[Exercise prompt] Using the listing below, print exactly everything from the line with "R38->Q beside target D36 and F37." down to the line with "3. Swapping in", both included, and nothing more.

=== Begin Enclosure ===

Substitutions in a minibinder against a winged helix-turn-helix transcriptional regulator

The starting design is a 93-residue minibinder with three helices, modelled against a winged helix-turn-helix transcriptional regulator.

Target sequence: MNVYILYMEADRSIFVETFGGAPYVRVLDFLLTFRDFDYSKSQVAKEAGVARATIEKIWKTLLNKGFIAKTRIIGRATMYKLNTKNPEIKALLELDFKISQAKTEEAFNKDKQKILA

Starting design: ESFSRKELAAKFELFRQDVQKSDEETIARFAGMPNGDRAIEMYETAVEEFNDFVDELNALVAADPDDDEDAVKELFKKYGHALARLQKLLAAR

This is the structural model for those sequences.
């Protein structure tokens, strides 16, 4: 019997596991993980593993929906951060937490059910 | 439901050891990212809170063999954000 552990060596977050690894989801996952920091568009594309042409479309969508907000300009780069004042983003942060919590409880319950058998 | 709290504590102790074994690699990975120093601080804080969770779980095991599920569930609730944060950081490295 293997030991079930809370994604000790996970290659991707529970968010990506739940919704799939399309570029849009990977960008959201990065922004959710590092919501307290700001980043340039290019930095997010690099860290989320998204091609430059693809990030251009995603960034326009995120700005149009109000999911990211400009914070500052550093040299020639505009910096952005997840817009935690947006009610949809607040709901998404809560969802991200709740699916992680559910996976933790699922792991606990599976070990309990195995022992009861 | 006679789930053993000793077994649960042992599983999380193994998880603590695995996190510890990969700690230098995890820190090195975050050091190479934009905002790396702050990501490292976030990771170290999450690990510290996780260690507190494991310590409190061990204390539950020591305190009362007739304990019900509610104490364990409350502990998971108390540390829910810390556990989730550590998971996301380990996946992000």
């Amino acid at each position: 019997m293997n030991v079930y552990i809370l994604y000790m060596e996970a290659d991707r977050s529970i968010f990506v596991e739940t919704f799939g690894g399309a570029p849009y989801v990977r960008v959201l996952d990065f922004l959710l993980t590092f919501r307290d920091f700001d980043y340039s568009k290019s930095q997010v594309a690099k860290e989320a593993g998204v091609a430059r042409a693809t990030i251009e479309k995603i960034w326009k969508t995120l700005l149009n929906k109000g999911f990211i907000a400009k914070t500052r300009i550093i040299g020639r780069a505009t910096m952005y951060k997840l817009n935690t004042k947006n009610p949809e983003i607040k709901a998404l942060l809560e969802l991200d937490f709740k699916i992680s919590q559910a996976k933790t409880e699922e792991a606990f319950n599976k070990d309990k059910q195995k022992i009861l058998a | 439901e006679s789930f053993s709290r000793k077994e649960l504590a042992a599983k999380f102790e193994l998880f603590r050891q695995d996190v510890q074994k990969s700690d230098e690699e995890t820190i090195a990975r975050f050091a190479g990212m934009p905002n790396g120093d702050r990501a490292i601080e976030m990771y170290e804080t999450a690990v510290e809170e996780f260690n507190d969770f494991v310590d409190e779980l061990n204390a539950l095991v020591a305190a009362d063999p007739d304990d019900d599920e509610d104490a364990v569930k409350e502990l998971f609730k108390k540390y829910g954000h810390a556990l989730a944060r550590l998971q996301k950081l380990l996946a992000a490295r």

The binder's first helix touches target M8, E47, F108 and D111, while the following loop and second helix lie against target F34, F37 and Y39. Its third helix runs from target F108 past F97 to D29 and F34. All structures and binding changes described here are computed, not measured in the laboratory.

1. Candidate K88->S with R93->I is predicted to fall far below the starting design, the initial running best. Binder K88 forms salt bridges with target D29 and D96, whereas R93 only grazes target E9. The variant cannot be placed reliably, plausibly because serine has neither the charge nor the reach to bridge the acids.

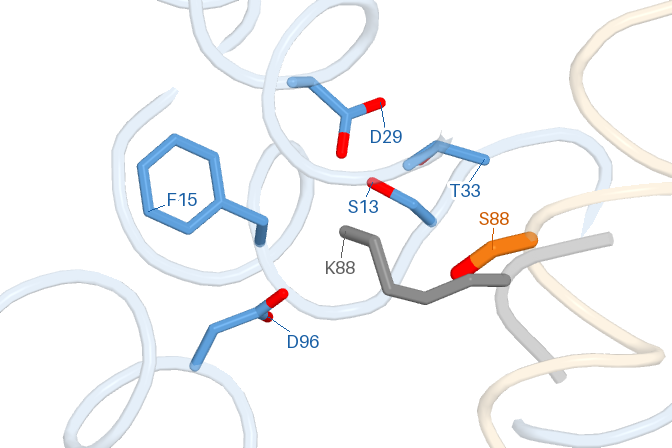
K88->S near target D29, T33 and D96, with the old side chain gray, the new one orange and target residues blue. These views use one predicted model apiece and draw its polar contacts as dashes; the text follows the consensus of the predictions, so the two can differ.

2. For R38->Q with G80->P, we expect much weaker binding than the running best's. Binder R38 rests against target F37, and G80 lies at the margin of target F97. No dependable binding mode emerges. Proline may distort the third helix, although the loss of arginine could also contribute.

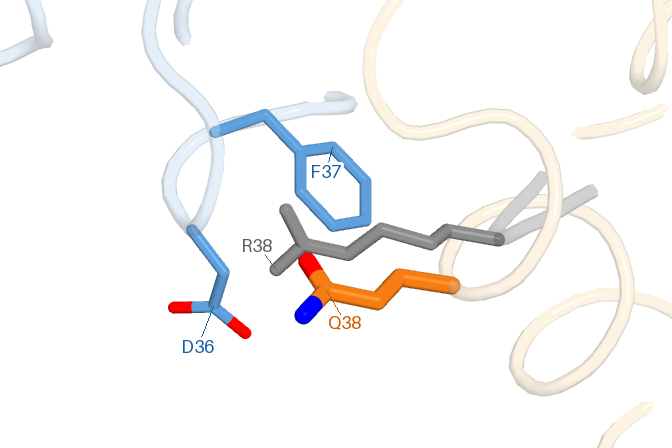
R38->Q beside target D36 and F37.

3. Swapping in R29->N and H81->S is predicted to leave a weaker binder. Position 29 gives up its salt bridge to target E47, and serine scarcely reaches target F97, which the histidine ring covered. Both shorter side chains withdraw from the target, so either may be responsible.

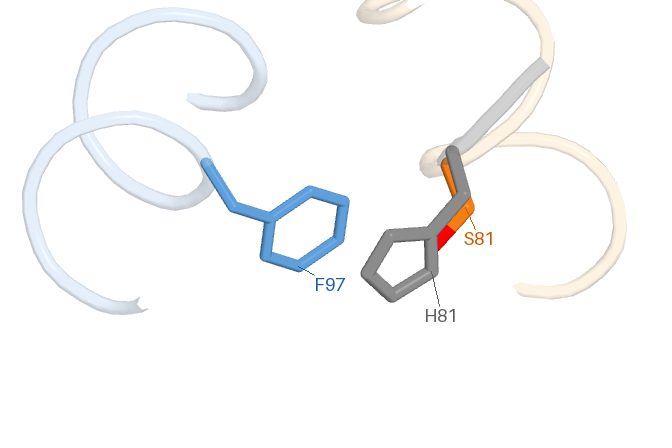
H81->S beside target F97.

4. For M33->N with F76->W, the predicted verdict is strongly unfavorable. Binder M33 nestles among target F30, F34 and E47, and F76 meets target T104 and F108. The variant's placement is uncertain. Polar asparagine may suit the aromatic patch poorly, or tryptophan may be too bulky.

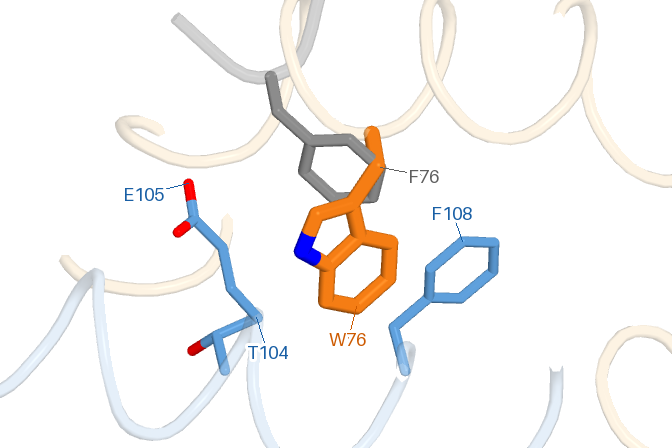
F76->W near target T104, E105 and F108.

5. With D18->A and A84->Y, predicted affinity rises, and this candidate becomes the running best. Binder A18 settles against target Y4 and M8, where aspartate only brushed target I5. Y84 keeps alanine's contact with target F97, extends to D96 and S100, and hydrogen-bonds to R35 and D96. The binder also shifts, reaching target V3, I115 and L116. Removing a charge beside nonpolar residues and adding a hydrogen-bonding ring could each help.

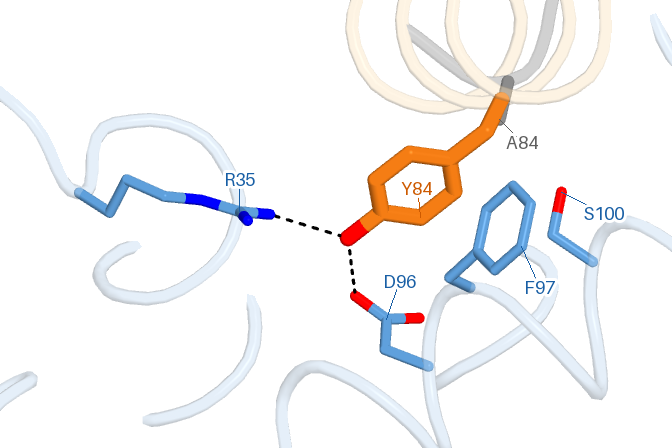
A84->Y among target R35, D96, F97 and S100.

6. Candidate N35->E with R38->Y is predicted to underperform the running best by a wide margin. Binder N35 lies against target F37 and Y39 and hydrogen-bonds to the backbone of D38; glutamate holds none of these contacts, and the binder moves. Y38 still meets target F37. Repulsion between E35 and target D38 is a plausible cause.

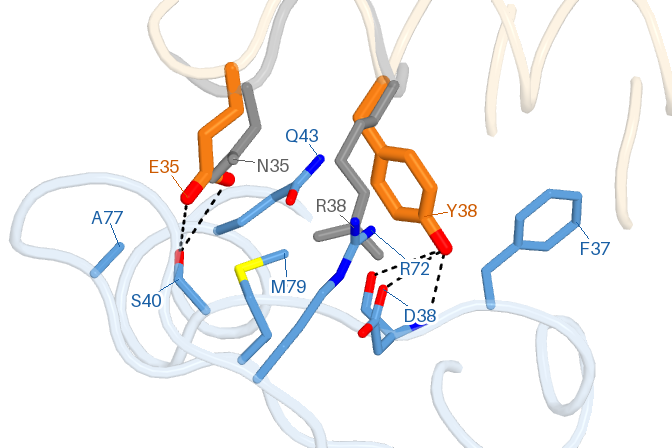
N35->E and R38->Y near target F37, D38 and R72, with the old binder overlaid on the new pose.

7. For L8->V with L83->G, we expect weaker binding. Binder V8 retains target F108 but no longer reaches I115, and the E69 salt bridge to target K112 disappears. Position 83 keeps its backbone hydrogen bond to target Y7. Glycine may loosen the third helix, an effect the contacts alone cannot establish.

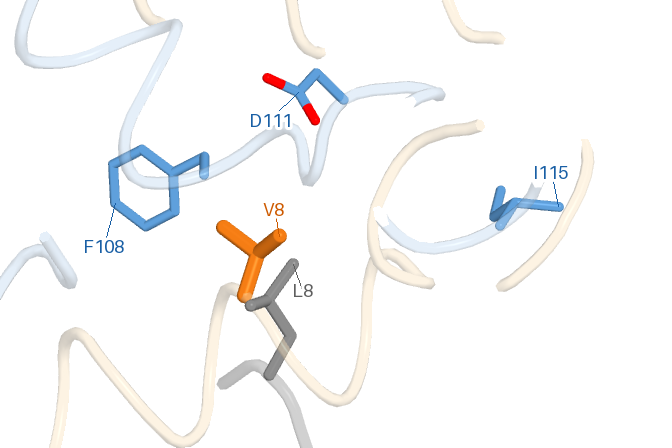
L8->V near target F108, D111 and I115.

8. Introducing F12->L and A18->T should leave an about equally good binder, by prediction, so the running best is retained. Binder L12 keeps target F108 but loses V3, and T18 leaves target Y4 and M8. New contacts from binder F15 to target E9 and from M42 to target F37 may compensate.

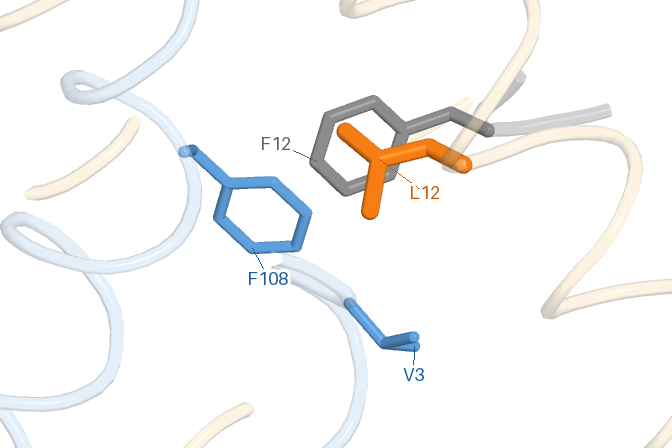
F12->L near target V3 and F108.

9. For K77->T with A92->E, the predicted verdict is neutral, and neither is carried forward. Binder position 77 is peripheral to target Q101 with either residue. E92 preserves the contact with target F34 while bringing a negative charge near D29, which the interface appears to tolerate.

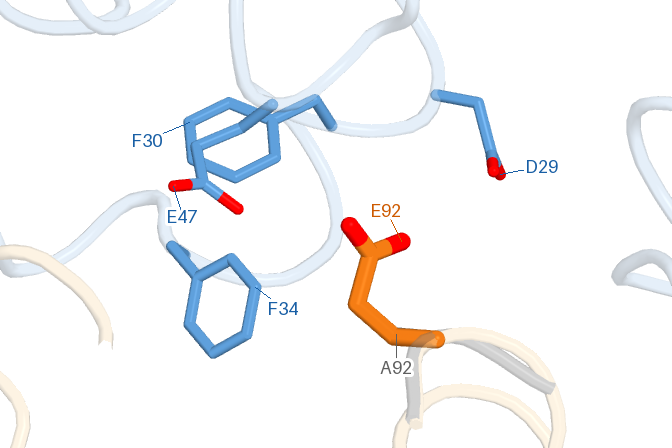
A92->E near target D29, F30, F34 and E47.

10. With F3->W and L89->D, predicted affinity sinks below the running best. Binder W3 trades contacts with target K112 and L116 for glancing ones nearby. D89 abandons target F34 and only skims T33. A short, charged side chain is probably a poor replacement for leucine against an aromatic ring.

=== End Enclosure ===

[Exercise answer]
R38->Q beside target D36 and F37.

3. Swapping in R29->N and H81->S is predicted to leave a weaker binder. Position 29 gives up its salt bridge to target E47, and serine scarcely reaches target F97, which the histidine ring covered. Both shorter side chains withdraw from the target, so either may be responsible.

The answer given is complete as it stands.